I remember last year on my birthday, I was definitely happier than I had been a couple of months prior. I had lost some weight, was really getting into the whole exercising thing and I was finally starting to climb out of the dark hole I had been in for so long. The day after my birthday last year, Renee' and I went for a long walk and, although I already knew we were friends, this is where I finally realized that everything she was helping me find, do, accomplish, etc was fun for her as well. That was such a foreign concept to me. Why would anyone find happiness in helping me? Well, because that's just the kind of person she is. Even with my memory, I can't remember everything we talked about that day. I just know I left feeling like I was finally on the right path to finding some kind of happiness. And that I had a great new friend in my life who was going to enjoy the ride with me.
Fast forward a year (and a few days) and we have such a fun friendship. I still ask stupid questions and she still answers them (probably while laughing, but it's okay). I still send random questions and thoughts that I am pretty sure keep her entertained throughout the day. And she takes it all in stride. And, I have still avoided stepping foot in that Whole Foods place. I have a feeling I am going to have to give in eventually but, for now, driving by it and waving to it works for me :)

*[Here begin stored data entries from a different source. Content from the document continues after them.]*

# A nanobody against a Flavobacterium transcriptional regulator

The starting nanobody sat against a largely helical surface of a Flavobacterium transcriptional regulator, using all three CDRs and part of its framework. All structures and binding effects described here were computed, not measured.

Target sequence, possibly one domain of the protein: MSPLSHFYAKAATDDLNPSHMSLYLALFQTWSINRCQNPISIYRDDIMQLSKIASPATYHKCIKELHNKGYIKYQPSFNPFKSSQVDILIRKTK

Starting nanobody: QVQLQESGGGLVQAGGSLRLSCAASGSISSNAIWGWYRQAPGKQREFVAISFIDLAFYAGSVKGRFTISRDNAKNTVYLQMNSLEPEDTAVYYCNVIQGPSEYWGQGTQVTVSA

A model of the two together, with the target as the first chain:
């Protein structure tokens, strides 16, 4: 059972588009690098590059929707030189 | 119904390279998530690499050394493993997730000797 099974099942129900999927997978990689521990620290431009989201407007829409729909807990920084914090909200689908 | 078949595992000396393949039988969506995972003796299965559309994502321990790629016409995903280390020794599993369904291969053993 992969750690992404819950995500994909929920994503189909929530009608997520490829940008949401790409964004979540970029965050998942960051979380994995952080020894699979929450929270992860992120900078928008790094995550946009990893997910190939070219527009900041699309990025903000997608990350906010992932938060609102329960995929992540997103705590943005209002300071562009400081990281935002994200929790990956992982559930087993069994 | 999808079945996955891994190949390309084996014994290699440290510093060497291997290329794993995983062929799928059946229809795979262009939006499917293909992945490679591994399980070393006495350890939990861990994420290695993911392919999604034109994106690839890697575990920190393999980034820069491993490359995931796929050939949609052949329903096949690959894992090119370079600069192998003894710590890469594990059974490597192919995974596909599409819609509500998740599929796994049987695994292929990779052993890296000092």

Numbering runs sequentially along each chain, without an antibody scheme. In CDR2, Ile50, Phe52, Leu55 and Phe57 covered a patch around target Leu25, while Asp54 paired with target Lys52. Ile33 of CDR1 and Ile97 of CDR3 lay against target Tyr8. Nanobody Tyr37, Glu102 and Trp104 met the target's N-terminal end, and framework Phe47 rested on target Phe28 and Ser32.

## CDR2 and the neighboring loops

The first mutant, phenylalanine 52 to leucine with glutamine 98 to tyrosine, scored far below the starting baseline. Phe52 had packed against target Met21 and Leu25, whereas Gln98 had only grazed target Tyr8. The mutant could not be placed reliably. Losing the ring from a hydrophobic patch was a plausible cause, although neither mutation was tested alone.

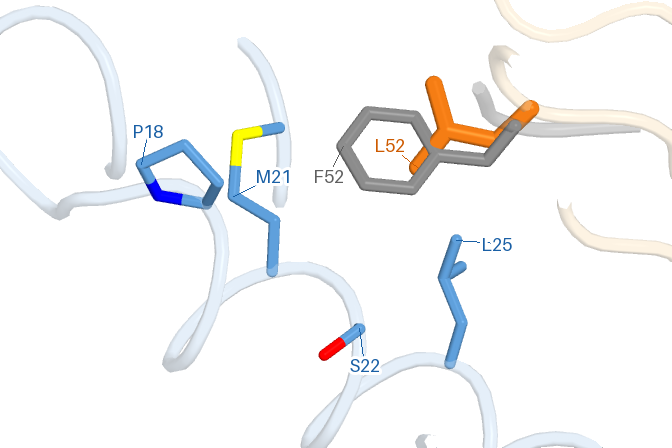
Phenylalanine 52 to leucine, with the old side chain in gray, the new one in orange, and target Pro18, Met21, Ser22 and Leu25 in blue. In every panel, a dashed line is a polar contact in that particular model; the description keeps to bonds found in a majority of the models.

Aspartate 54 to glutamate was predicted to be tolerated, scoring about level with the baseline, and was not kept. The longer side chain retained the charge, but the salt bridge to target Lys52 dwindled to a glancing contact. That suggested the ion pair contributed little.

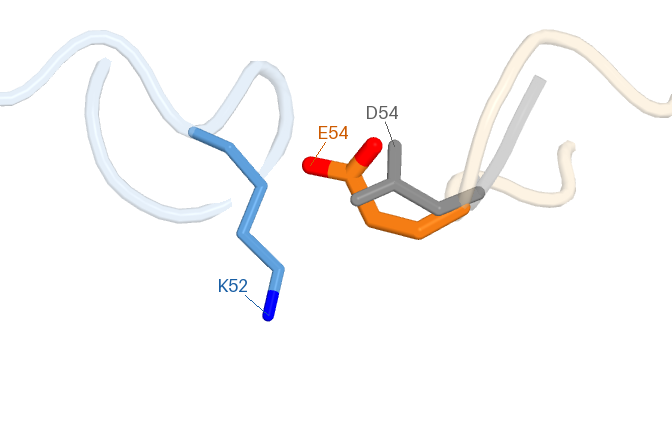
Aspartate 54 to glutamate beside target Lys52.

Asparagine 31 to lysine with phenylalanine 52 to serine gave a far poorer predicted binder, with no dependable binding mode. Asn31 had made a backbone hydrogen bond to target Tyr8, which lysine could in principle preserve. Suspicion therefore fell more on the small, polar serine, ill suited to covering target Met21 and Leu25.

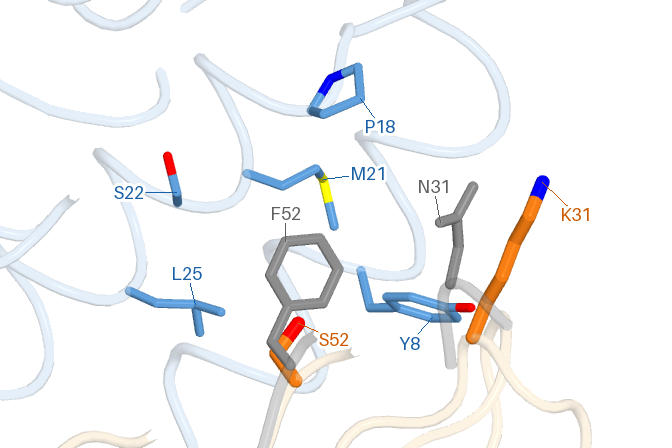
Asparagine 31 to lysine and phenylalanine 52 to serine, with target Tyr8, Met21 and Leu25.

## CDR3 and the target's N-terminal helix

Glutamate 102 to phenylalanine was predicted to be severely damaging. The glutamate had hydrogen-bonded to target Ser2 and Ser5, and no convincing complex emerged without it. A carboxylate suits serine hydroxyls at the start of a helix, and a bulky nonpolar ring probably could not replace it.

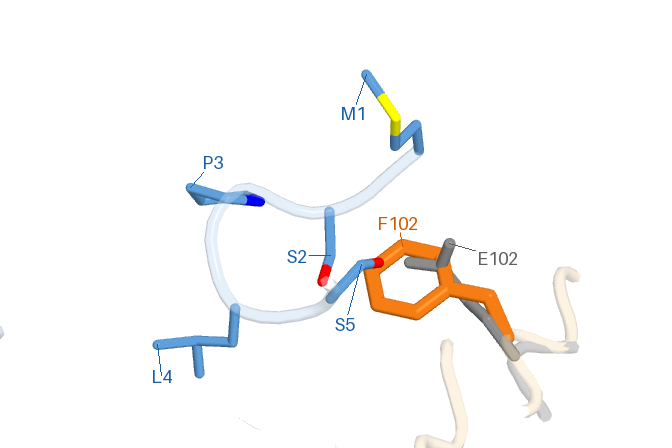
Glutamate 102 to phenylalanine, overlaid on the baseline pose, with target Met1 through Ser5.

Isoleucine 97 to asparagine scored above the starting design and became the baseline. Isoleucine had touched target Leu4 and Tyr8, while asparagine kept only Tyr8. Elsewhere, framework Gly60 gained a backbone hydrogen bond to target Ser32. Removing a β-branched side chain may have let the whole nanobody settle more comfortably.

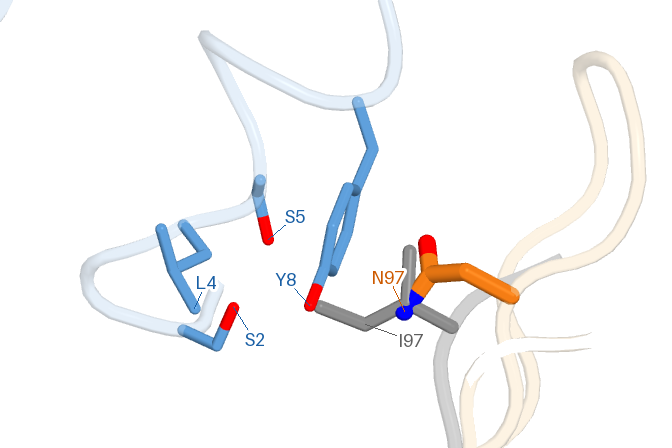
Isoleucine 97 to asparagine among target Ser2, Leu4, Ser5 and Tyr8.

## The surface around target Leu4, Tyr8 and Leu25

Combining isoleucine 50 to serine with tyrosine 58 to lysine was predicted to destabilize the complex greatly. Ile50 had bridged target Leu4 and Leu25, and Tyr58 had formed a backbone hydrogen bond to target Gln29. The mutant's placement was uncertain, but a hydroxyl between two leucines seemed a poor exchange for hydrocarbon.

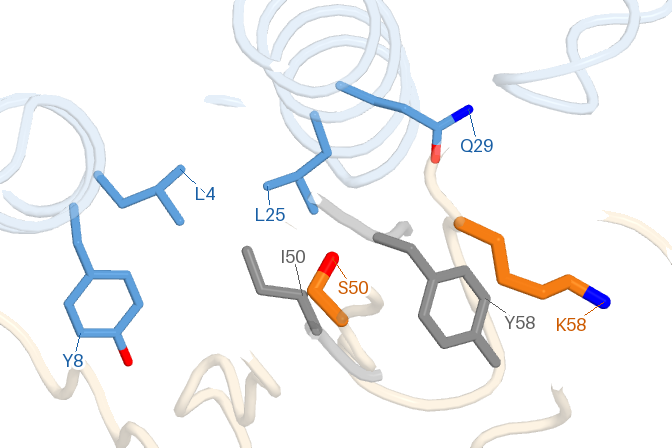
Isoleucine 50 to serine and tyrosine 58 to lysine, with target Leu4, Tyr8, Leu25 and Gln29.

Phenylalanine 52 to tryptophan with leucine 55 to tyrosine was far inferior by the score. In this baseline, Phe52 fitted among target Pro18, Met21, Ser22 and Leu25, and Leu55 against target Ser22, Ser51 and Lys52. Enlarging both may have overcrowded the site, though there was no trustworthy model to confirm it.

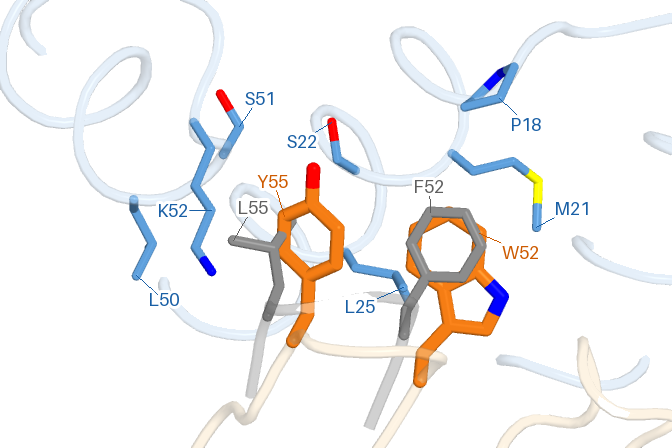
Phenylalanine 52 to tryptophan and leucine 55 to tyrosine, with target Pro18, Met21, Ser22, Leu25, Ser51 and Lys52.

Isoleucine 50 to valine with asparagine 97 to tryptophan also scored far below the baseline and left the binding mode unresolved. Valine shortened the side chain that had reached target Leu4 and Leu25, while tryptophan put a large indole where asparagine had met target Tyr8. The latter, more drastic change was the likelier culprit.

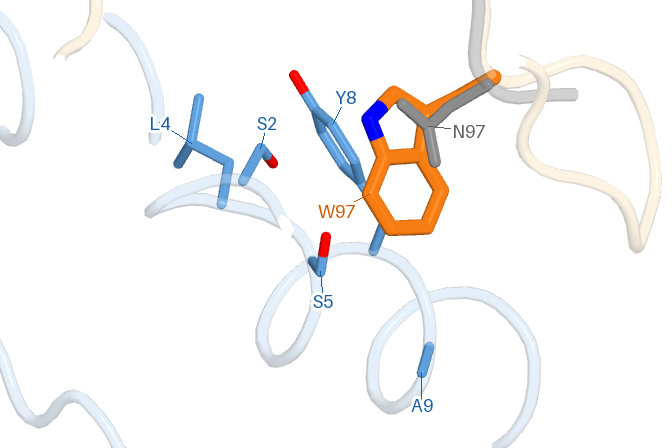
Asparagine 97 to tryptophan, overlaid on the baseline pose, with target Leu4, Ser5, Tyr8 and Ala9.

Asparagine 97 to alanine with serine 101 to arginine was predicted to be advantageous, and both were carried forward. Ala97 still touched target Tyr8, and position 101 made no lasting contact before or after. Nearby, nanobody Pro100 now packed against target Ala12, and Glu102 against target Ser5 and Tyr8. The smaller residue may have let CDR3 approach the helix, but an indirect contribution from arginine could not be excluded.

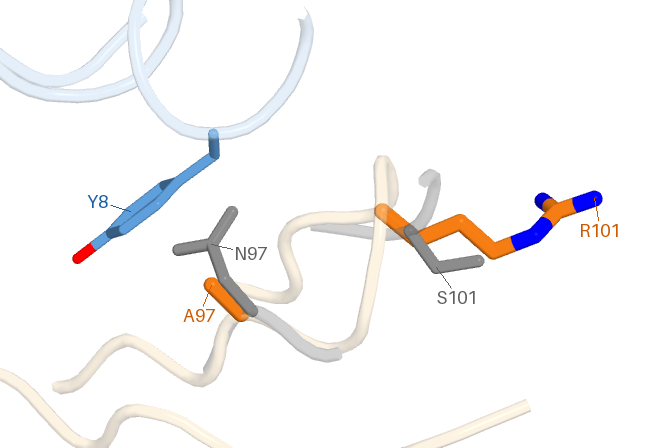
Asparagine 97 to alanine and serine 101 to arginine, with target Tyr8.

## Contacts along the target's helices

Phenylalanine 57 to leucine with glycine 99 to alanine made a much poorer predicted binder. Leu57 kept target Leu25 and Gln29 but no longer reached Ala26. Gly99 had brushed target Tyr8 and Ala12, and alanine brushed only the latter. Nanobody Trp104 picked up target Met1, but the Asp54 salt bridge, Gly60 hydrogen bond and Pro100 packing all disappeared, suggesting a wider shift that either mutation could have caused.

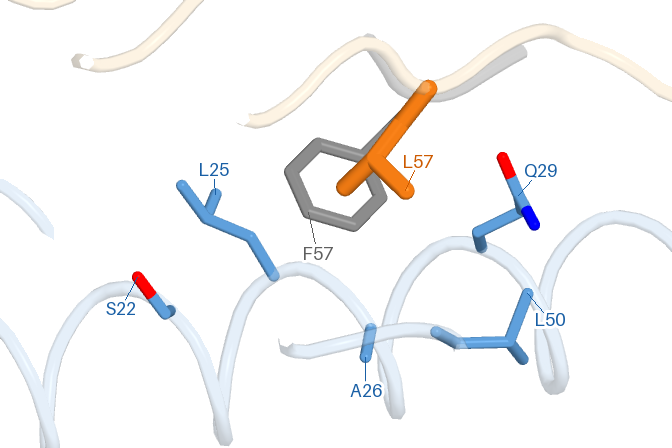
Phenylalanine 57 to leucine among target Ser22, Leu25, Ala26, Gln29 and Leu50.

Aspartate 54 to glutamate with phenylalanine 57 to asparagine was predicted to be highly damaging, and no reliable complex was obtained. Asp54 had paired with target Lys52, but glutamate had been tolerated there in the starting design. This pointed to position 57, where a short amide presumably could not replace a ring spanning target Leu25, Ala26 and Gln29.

So, as I was looking at quotes today, I saw this one and thought it was perfect for what I felt like writing about today -
Unless you learn to face your own shadows, you will continue to see them in others, because the world outside you is only a reflection of the world inside you.
I now know that for so long, all the negative things I saw and felt about others was a reflection of how I felt on the inside. Because I couldn't find happiness in me, I couldn't see or find happiness anywhere else. Now that I am happy on the inside, I love seeing and meeting other people and finding all of the positive qualities they have to offer the world.
The outside world for me has literally done a 180 in the last 14 months. And that's because of all the changes I've made on the inside and for myself. I have gone from seeing nothing but darkness and sadness to finding laughter and fun in the smallest of things. I laugh at myself (a lot), love to learn and am willing to try new things. While I am still hesitant to put myself out there or be the center of attention, I also don't mind when people laugh at me or with me. That's a huge step for me. And it's because I am finally allowing the world outside of me to be a reflection of how I feel on the inside.
It's hard to completely describe how that feels. For many, it's something they've always had but, for those of us who have struggled or currently struggle with being happy, I can tell you that it is worth all the trying times. A year ago I may not have said that but I can honestly say that I wouldn't have had things happen any other way than they did. I wouldn't be the person I am, have met the people I've run into over the past year and developed some amazing lifelong friendships that I will cherish forever. I can't wait to continue seeing the outside world in a whole new way. It really is a gift. One that I don't intend to waste for a second.